Scientific classification
- Kingdom: Animalia
- Phylum: Chordata
- Class: Mammalia
- Order: Artiodactyla
- Family: Cervidae
- Subfamily: Capreolinae
- Genus: †Morenelaphus Carette, 1922
- Type species: †Cervus brachyceros Gervais & Ameghino, 1880
- Species: †M. brachyceros (Gervais & Ameghino, 1880); †M. lujanensis (Ameghino, 1888);

= Morenelaphus =

Extinct genus of deer

Morenelaphus is an extinct genus of capreoline deer that lived in South America during the Pleistocene epoch (Ensenadan-Lujanian faunal stages), ranging from the Pampas to southern Bolivia and Northeast Brazil. The genus contains two named species, Morenelaphus brachyceros and Morenelaphus lujanensis. It was a large deer, with some specimens estimated to exceed 200 kilograms in body mass. The antlers were over 70 cm in length, and are superficially similar those of deer belonging to the subfamily Cervinae, like red deer. Fossils of the genus have been recovered from the Agua Blanca, Fortín Tres Pozos and Luján Formations of Argentina, the Ñuapua Formation of Bolivia, Santa Vitória do Palmar in southern Brazil, Paraguay and the Sopas Formation of Uruguay.

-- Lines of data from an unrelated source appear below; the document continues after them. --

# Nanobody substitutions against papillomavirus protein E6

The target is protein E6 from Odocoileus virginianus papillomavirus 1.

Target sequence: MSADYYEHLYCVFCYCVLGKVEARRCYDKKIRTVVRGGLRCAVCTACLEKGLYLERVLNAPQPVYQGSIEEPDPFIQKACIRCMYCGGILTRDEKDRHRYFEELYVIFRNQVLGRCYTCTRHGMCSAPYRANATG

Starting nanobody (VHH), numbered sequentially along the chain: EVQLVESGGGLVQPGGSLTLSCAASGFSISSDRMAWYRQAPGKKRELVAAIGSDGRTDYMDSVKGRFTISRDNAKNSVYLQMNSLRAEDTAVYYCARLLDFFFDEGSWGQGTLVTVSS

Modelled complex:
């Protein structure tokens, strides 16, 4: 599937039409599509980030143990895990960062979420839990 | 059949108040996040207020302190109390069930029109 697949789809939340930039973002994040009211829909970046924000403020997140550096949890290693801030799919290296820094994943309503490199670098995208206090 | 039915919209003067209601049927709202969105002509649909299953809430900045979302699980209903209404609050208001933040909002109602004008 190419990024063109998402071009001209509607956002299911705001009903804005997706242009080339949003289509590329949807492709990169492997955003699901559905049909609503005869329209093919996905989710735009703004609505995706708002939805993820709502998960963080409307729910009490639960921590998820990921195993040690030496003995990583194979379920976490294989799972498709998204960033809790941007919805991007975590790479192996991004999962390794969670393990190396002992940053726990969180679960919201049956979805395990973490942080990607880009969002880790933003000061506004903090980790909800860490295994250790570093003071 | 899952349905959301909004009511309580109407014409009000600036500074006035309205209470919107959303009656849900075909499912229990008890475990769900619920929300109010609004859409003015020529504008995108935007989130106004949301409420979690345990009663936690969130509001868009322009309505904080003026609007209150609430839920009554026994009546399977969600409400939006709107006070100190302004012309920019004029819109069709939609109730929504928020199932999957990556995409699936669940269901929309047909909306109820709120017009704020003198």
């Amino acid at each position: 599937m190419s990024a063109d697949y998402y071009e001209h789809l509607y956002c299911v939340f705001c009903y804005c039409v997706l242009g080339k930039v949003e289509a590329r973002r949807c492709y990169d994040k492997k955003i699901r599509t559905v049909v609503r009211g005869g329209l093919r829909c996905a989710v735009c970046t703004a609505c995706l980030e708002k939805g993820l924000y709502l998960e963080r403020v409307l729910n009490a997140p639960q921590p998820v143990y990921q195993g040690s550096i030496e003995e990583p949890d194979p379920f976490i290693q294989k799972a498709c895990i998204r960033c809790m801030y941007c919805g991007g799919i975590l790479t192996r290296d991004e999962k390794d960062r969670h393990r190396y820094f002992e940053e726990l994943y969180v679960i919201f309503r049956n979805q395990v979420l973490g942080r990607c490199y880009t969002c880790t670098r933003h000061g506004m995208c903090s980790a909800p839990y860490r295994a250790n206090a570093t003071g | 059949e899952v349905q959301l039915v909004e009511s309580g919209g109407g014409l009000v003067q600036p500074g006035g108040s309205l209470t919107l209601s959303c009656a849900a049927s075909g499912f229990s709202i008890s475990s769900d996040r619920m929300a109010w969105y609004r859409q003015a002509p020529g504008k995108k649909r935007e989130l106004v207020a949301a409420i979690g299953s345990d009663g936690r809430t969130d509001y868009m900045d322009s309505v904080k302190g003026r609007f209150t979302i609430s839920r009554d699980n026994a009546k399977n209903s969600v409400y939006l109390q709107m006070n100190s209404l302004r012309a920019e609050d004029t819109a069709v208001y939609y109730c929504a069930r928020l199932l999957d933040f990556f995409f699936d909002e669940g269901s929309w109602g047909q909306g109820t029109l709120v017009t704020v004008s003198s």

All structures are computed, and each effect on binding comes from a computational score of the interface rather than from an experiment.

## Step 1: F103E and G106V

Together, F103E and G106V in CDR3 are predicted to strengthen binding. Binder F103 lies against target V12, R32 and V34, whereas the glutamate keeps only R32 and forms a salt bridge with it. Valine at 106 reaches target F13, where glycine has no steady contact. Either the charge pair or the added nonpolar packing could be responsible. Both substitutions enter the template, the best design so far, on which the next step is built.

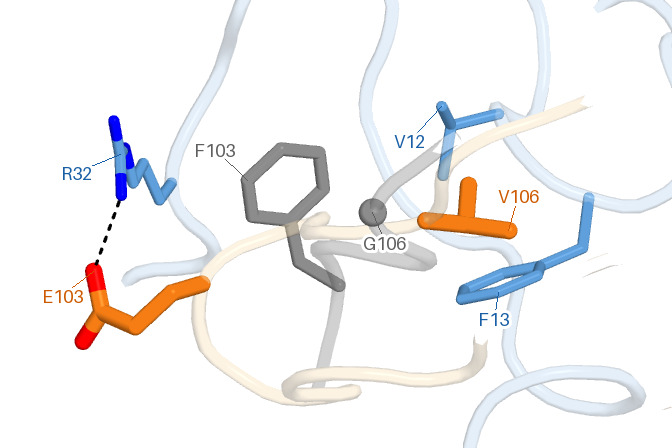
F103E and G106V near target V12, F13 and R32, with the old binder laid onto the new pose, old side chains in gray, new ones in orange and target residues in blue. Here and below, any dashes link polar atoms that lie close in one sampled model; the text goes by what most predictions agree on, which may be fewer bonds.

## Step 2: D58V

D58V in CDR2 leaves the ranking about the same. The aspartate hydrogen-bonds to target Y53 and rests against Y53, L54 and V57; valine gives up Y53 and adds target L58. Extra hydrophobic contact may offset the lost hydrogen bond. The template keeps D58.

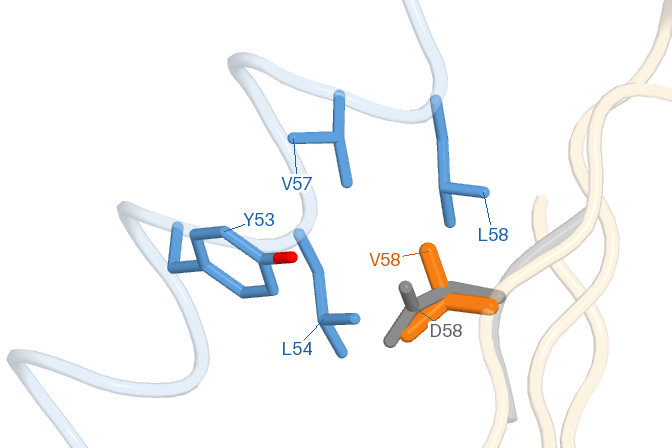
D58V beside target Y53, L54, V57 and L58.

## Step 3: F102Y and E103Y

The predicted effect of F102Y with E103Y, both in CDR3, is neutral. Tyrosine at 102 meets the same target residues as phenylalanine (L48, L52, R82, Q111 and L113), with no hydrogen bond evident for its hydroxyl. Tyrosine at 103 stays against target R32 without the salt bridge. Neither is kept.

The earliest possible fossil record of Morenelaphus is known from the Miramar Formation, dated to the Ensenadan faunal stage (corresponding to Early-Middle Pleistocene). Dental microwear analysis suggests Morenelaphus had a mixed-feeder diet, including grass and perhaps with the occasional ingestion of gritstone. It went extinct during the Pleistocene-Holocene transition, around 12,000 years ago, possibly as a result of climate change and nutritional stress.